Tepat pukul 7.30 bel berbunyi dan anak-anak satu persatu berhamburan masuk kedalam kelas diikuti Pak Danu yang sudah siap untuk memulai kelas pagi ini dengan wajah horor seperti biasanya.

Lima menit rasanya seperti satu jam, penjelasan Pak Danu yang begitu hebat rasanya seperti membangkitkan rasa kantuk ku. 

"Fatimah, " suara bisikan itu memanggil-manggil nama ku diarah belakang,  aku menoleh dan mengerjapkan mataku yang sempat berat karena penjelasan dari Pak Danu tadi.

Mata ku sepenuhnya terbuka lebar melihat Zidan yang cengengesan bersama Adit. Jadi yang tadi tidur itu dia?

Kenapa anak ini berada di sini?
"Kamu ngapain disini?" gumam ku tertahan.

"Jangan bergerak, "
Ini anak bukannya menjawab malah nyuruh-nyuruh segala lagi.

"Aku kasih tahu Pak Danu ni," ancamku padanya. Bukannya takut dia malah menunjuk-nunjuk belakang jilbab ku.

"Gue bilang jangan bergerak, rambut lo jadi kelihatan tuh," aku tersenyum mengejeknya,  dia pasti bohong.  Aku tidak akan tertipu lagi.

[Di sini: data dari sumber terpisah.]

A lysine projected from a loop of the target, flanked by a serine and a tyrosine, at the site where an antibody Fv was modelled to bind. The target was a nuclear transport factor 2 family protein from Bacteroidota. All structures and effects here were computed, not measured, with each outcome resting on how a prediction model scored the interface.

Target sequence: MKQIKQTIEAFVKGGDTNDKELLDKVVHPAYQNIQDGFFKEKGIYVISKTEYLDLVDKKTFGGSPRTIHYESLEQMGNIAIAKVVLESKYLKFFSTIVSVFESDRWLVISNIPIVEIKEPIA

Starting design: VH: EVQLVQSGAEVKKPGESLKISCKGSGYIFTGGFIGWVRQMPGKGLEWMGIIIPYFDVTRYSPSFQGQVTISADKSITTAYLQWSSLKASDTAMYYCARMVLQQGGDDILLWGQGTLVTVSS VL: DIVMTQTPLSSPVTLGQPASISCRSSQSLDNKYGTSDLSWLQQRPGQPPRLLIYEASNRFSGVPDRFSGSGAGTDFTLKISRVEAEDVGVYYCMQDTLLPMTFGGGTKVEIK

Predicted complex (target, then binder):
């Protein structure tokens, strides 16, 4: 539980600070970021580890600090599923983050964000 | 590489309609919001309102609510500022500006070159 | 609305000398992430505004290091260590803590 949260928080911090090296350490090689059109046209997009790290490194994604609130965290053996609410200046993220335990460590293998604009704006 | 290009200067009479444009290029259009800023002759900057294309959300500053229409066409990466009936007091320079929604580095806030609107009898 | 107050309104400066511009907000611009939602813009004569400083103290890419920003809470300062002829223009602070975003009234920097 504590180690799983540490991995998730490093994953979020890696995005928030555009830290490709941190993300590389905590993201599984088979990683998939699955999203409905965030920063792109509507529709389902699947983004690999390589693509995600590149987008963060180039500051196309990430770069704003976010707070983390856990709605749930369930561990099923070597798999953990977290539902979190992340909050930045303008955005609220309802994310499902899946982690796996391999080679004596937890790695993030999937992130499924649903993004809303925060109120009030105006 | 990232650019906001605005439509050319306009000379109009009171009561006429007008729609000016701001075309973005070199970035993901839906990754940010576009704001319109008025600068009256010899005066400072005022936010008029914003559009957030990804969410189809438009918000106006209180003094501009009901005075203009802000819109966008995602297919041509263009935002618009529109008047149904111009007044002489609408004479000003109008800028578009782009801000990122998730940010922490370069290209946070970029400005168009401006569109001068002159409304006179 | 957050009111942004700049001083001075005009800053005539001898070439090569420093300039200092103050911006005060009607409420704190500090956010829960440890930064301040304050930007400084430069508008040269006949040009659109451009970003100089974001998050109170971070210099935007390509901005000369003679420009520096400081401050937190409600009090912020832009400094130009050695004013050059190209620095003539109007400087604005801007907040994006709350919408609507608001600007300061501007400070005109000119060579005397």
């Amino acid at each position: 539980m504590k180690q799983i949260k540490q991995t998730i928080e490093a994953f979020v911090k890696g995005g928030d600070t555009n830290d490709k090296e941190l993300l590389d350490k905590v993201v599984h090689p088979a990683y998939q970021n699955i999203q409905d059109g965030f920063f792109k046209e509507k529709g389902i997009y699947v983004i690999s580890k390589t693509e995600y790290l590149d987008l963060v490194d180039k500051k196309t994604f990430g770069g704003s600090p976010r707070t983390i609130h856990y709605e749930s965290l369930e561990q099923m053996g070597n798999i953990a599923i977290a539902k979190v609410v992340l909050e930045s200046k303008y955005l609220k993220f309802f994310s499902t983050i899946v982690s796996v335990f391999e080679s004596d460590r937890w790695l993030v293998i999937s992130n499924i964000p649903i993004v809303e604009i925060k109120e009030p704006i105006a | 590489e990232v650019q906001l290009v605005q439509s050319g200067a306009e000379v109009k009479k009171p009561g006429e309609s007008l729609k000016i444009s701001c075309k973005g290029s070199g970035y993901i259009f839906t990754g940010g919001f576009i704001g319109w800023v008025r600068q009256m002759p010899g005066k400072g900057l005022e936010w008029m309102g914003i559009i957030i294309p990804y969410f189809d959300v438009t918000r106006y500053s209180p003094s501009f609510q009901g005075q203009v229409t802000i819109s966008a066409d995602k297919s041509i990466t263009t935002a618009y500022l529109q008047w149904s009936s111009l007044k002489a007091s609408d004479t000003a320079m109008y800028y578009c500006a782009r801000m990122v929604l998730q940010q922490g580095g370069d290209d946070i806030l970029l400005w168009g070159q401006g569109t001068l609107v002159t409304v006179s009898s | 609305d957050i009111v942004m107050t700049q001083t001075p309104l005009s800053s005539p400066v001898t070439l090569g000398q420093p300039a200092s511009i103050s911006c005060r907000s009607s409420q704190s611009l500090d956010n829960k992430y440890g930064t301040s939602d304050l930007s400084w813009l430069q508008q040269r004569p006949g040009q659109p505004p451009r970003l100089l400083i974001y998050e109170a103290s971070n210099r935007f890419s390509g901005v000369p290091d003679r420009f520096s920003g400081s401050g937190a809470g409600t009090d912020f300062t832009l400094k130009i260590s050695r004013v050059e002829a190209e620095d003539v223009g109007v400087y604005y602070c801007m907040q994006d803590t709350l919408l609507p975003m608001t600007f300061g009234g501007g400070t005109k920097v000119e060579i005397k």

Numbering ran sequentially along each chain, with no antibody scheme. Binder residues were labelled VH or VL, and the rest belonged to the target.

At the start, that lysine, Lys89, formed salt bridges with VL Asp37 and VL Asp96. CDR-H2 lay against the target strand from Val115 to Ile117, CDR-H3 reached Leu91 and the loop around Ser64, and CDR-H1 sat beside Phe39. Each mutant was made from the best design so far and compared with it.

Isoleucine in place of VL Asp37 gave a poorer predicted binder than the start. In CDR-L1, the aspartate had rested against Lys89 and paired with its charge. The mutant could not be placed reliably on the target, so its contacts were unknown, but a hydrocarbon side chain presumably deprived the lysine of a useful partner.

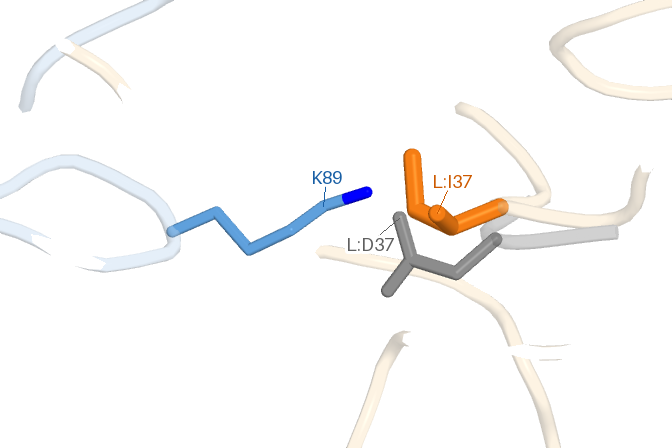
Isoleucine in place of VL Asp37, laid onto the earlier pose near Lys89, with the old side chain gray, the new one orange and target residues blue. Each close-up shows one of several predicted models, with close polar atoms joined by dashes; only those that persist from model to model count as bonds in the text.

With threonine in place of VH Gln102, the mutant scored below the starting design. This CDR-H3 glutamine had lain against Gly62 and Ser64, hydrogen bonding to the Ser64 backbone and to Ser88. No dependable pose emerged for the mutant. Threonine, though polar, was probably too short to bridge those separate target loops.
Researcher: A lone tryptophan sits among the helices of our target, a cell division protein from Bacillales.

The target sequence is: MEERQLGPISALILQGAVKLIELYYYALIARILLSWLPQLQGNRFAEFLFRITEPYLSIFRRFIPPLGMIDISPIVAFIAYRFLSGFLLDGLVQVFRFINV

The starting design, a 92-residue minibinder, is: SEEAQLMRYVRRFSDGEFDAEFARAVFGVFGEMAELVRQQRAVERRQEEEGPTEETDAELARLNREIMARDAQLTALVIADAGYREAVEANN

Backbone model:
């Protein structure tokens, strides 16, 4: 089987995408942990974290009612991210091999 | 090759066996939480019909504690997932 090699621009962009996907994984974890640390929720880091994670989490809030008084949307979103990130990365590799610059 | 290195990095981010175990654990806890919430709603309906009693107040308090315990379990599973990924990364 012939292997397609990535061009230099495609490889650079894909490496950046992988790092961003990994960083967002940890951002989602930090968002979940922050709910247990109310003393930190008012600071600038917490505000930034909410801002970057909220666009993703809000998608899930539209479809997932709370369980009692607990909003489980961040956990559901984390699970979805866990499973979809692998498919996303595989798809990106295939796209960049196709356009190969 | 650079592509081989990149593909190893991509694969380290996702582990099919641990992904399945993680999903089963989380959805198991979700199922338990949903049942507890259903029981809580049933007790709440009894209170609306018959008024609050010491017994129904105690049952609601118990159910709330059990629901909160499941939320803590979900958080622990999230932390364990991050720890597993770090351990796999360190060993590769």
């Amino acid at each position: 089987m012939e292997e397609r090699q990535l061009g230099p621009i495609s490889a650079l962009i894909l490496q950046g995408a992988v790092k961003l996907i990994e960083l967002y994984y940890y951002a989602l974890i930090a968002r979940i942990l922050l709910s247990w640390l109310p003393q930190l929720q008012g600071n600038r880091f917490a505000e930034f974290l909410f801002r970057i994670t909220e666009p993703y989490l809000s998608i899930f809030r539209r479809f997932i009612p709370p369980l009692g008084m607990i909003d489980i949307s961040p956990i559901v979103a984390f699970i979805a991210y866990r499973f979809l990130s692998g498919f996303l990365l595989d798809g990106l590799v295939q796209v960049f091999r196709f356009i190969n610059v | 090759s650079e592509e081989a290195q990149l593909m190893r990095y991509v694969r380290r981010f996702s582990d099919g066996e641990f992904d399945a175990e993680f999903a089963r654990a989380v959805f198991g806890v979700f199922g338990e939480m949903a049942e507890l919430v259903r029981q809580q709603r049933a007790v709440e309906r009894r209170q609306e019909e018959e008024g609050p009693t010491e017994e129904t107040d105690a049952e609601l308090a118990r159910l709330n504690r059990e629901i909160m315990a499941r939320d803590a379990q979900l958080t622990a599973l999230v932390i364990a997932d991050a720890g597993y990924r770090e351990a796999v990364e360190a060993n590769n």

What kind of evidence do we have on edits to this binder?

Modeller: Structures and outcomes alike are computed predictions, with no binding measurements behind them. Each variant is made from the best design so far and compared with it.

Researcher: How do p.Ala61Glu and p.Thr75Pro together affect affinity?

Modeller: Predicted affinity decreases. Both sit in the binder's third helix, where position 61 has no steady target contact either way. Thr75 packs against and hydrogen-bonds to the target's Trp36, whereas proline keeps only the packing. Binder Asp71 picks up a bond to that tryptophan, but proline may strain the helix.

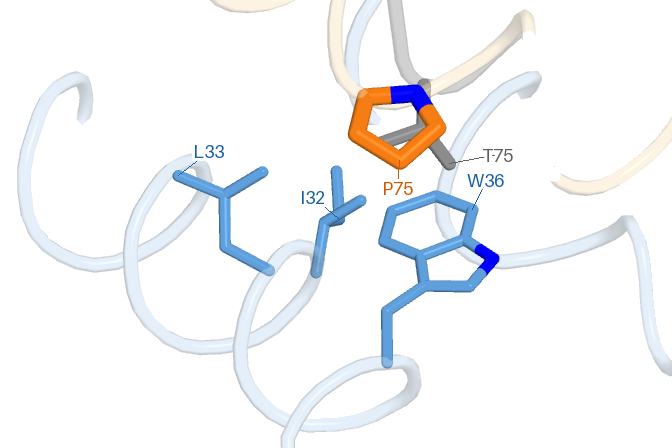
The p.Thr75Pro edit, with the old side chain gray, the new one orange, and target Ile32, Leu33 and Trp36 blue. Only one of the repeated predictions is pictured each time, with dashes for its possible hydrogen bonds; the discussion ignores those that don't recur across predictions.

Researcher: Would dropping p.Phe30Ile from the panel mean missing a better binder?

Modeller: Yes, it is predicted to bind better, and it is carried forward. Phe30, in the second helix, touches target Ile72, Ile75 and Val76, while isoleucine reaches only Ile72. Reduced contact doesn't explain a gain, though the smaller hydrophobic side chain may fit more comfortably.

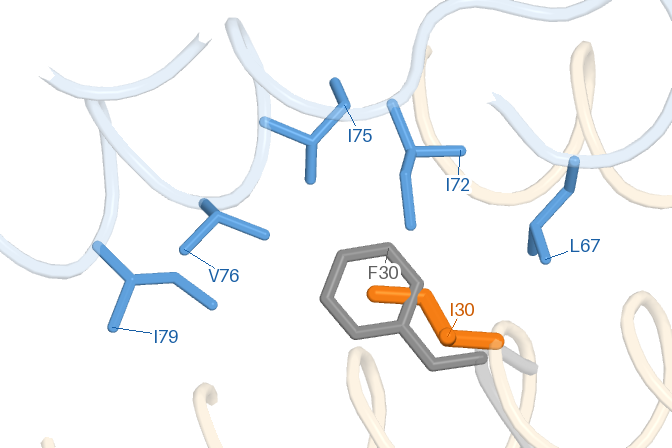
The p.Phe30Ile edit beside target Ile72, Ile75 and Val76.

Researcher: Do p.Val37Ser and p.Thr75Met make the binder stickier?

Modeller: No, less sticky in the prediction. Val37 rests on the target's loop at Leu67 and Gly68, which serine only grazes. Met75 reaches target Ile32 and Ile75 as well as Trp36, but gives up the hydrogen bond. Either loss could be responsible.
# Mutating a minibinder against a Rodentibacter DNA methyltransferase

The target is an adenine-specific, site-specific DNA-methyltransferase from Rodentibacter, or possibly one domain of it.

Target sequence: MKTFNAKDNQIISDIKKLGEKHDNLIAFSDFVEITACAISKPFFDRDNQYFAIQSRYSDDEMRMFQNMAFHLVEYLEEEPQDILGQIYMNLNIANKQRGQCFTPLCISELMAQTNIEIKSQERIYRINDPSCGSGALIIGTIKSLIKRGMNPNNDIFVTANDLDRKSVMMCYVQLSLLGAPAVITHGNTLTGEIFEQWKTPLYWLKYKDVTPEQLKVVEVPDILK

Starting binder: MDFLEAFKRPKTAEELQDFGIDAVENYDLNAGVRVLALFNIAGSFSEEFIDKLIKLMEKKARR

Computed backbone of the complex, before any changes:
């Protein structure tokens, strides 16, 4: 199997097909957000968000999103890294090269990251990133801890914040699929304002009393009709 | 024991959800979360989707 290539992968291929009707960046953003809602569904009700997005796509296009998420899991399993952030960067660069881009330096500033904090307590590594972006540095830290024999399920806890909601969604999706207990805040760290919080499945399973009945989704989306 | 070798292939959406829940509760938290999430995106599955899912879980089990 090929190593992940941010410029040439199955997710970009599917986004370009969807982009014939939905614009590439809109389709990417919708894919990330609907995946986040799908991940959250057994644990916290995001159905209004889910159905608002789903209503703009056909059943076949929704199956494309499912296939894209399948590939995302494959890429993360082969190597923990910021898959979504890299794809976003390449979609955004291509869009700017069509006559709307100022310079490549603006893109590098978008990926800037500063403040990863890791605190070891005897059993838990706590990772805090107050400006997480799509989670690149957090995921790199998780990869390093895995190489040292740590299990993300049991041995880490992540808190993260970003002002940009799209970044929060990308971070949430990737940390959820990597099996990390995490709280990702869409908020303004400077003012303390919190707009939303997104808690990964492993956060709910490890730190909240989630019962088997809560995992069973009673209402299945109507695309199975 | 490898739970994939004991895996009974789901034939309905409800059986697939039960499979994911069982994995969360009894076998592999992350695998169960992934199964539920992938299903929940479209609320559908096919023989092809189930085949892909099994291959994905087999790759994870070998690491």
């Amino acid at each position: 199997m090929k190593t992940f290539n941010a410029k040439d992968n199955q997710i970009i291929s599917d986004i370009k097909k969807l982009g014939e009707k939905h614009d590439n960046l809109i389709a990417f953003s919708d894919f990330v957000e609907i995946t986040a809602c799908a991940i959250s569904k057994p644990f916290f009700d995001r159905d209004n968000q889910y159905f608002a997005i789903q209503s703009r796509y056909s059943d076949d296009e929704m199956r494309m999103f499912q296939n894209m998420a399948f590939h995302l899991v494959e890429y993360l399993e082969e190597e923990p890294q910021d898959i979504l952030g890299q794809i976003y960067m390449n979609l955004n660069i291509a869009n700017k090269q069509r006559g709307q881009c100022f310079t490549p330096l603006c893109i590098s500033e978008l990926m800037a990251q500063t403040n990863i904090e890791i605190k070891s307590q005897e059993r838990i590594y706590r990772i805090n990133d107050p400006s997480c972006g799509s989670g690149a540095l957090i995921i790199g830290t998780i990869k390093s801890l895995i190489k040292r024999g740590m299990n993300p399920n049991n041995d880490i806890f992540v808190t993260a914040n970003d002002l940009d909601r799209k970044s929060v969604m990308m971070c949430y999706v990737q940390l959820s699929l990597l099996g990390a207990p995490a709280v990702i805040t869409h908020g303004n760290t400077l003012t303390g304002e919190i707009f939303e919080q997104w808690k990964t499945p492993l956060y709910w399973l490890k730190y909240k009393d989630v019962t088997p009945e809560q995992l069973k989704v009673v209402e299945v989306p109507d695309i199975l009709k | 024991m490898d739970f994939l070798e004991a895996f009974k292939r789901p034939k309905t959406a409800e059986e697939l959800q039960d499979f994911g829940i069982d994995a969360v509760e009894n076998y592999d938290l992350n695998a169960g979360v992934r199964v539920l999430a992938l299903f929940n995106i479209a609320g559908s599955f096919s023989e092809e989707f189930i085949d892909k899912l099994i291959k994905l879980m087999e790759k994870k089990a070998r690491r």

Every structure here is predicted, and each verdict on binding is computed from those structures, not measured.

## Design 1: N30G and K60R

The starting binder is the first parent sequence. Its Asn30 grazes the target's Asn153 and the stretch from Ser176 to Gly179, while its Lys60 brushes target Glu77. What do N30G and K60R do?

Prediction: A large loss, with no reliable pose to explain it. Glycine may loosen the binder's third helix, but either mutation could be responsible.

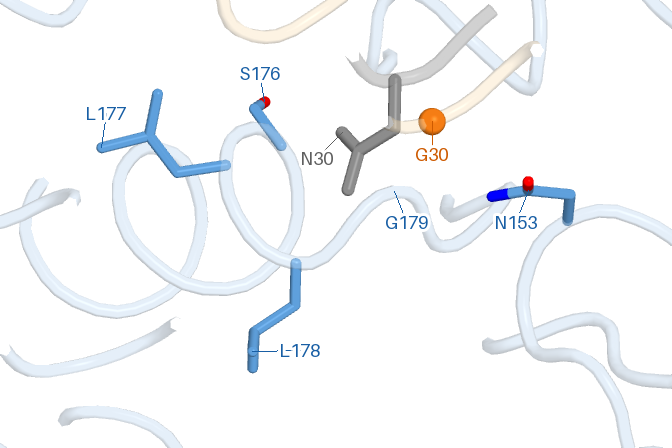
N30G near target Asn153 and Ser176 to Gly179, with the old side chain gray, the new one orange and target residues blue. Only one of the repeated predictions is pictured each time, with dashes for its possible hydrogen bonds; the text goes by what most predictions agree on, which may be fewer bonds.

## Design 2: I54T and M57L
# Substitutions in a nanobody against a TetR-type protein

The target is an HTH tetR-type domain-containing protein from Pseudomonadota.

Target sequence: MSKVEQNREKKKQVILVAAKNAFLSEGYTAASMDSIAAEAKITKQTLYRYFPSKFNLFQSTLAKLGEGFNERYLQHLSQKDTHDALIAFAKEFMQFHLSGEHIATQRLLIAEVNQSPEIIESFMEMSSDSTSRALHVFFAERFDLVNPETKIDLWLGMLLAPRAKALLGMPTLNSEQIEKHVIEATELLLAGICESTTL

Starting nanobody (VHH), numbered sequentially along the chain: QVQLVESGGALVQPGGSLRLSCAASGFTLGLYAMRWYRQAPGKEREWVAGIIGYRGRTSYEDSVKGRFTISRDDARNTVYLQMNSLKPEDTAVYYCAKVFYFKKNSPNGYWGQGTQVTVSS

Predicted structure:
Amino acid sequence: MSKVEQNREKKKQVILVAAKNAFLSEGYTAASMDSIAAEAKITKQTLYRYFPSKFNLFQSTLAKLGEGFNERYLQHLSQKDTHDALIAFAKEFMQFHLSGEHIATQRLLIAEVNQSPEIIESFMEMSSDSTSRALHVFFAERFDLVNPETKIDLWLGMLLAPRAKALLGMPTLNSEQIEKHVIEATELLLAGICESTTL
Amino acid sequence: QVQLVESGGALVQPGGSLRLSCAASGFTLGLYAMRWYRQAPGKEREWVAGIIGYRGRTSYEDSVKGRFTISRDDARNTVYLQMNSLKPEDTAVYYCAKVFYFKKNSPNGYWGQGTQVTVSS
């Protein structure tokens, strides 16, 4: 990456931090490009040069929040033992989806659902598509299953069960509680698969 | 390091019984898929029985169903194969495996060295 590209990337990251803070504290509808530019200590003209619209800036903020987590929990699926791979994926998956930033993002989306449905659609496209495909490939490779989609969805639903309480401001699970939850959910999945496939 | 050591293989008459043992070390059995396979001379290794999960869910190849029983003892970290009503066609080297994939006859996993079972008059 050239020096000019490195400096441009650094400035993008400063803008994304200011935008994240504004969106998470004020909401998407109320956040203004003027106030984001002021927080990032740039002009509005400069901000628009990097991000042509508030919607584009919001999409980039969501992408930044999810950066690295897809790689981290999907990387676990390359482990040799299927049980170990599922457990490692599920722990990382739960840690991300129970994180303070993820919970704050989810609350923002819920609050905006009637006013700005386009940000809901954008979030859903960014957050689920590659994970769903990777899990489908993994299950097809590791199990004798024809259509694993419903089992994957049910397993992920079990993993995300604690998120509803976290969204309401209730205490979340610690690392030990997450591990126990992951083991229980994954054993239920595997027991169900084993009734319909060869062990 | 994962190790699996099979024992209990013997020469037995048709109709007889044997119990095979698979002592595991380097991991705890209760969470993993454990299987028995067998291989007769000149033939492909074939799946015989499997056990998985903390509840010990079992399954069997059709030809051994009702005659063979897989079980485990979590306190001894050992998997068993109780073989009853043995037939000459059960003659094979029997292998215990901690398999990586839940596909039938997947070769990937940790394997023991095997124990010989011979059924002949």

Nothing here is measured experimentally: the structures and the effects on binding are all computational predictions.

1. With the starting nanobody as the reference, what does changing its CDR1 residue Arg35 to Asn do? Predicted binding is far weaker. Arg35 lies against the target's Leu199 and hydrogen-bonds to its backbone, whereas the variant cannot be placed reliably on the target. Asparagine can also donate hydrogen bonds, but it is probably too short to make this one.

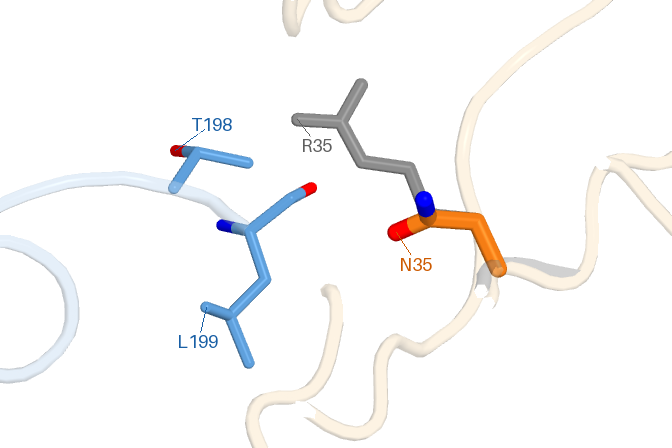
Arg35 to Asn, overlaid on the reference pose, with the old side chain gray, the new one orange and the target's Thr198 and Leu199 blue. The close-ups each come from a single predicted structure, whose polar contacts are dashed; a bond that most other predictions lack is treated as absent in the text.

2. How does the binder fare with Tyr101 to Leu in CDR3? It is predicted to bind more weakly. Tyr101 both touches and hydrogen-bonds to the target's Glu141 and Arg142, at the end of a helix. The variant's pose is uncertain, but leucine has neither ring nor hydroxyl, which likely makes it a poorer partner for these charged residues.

"Nggak mungkin, orang aku pake daleman ninja kok, " kataku percaya diri.

"Iya sih rambut elo nggak kelihatan,  tapi sebenarnya jilbab elo yang bolong, " ujarnya meyakinkan, aku melirik Adit sekilas,  dia tampak menahan tawanya.
Apa benar jilbab ku bolong?

"Kalau nggak percaya coba angkat tangannya, "
tampangnya cukup meyakinkan kali ini, kalau benar jilbab aku bolong gimana?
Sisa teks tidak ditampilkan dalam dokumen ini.